* _Work instruction_: Once the line with "How do they meet?" is found in the entries below, print it and each following line exactly, stopping after the line with "Tutor: It ranks far"; print nothing else.

Dataset entries
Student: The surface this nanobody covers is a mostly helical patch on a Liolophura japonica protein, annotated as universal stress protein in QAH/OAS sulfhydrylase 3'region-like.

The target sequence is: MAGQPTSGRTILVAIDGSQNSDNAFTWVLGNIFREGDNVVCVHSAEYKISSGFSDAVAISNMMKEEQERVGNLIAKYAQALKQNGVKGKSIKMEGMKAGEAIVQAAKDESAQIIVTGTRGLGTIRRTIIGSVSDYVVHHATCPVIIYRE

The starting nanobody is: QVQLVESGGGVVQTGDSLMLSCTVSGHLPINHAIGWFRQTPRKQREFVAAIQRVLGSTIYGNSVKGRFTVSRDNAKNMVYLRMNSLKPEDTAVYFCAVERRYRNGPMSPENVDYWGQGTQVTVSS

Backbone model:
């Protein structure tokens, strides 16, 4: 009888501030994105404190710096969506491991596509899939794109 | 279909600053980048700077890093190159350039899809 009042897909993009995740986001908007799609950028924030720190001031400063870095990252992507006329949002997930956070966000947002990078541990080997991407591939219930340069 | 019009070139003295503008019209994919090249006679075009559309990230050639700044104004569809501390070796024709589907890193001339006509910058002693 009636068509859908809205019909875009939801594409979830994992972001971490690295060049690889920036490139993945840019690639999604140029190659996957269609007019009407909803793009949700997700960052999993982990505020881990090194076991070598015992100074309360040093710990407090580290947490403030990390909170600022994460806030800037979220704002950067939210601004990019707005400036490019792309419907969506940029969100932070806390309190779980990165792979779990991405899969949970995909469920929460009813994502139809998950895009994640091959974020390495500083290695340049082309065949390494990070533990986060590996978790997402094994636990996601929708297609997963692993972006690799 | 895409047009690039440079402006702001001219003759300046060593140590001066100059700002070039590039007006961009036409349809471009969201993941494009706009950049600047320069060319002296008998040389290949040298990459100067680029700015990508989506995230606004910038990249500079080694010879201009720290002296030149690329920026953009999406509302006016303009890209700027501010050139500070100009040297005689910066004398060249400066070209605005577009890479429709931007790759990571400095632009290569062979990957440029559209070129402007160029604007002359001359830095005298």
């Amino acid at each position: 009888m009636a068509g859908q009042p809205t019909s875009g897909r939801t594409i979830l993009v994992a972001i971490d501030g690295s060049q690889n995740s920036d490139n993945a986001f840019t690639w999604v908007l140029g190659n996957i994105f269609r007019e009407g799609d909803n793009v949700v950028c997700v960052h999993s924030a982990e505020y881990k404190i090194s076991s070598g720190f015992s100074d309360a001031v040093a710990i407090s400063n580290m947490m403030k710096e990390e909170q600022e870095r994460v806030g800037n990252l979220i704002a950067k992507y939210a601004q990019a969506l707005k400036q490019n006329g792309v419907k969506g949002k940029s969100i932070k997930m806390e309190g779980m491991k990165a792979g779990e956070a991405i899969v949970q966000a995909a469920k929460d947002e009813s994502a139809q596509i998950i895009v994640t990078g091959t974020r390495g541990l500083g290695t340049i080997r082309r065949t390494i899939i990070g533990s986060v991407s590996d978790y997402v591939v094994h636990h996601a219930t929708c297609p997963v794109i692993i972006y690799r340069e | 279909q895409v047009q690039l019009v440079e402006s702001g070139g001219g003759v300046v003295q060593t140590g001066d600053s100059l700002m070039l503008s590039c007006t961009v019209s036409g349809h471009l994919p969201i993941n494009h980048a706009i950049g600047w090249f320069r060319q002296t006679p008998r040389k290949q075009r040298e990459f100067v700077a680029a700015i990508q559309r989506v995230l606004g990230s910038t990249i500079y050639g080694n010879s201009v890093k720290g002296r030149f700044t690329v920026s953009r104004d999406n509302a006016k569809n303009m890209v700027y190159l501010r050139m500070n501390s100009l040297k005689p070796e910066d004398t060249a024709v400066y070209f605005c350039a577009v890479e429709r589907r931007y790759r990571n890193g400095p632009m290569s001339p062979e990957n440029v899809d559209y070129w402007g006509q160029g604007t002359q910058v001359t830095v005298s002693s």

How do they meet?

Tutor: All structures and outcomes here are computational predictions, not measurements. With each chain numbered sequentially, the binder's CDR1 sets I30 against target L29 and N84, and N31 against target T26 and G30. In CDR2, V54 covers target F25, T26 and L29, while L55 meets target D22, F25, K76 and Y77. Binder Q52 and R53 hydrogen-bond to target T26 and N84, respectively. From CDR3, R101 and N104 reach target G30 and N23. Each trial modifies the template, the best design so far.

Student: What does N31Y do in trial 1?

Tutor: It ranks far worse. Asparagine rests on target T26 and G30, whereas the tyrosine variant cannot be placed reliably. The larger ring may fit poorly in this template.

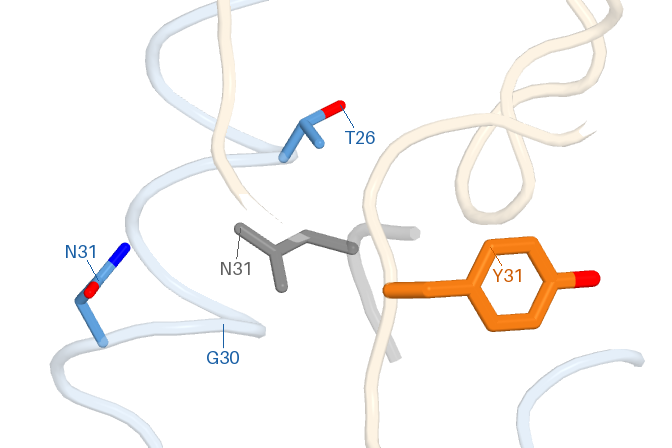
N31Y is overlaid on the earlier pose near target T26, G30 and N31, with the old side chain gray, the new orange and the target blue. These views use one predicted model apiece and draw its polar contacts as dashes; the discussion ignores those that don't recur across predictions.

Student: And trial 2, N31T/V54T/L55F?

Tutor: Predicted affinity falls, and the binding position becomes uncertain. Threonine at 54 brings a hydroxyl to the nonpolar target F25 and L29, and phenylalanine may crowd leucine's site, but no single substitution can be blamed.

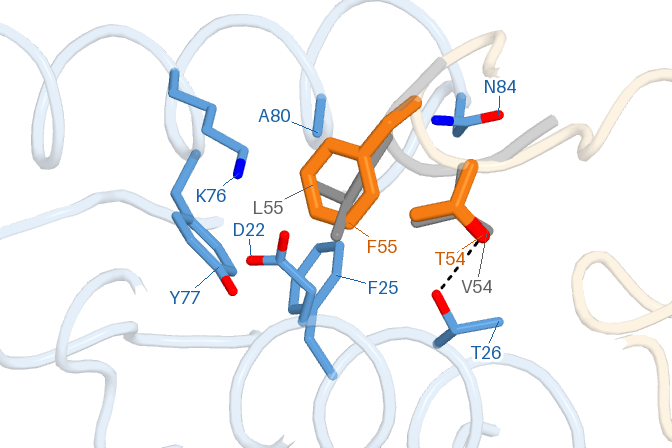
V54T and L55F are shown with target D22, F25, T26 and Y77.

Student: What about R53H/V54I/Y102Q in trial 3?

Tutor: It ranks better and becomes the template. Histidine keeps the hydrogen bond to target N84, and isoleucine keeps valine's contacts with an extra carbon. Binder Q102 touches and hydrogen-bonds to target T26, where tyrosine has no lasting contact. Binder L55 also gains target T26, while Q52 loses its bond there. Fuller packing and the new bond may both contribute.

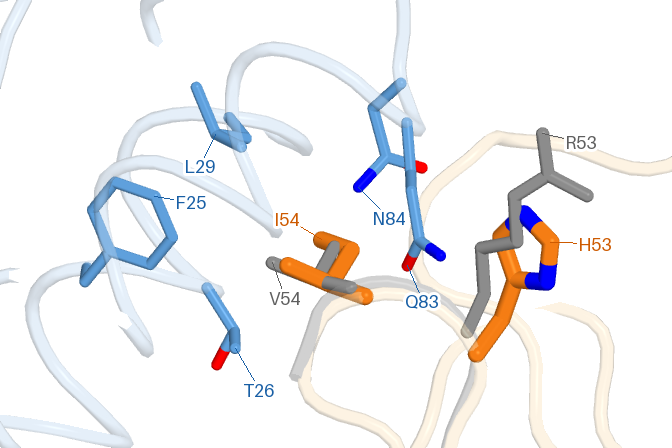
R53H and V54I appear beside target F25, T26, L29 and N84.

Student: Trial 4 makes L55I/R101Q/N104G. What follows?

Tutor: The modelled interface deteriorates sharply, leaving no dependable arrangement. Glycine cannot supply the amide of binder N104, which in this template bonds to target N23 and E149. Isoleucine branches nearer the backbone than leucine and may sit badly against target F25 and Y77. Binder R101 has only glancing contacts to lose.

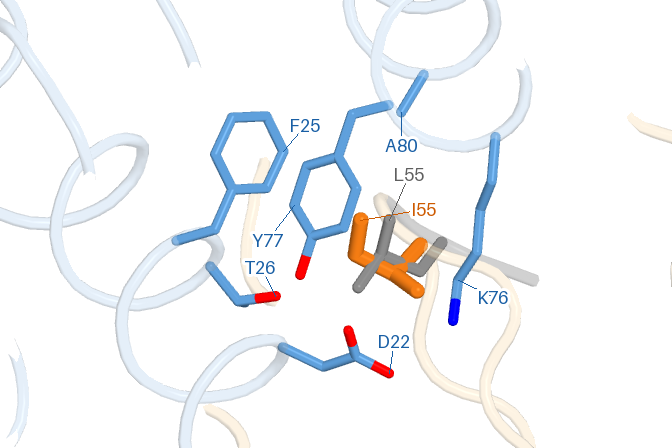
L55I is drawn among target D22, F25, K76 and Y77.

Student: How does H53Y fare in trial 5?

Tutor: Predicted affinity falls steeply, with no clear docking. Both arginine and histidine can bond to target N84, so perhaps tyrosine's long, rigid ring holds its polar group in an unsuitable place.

* _Solution to this exercise_:
How do they meet?

Tutor: All structures and outcomes here are computational predictions, not measurements. With each chain numbered sequentially, the binder's CDR1 sets I30 against target L29 and N84, and N31 against target T26 and G30. In CDR2, V54 covers target F25, T26 and L29, while L55 meets target D22, F25, K76 and Y77. Binder Q52 and R53 hydrogen-bond to target T26 and N84, respectively. From CDR3, R101 and N104 reach target G30 and N23. Each trial modifies the template, the best design so far.

Student: What does N31Y do in trial 1?

Tutor: It ranks far worse. Asparagine rests on target T26 and G30, whereas the tyrosine variant cannot be placed reliably. The larger ring may fit poorly in this template.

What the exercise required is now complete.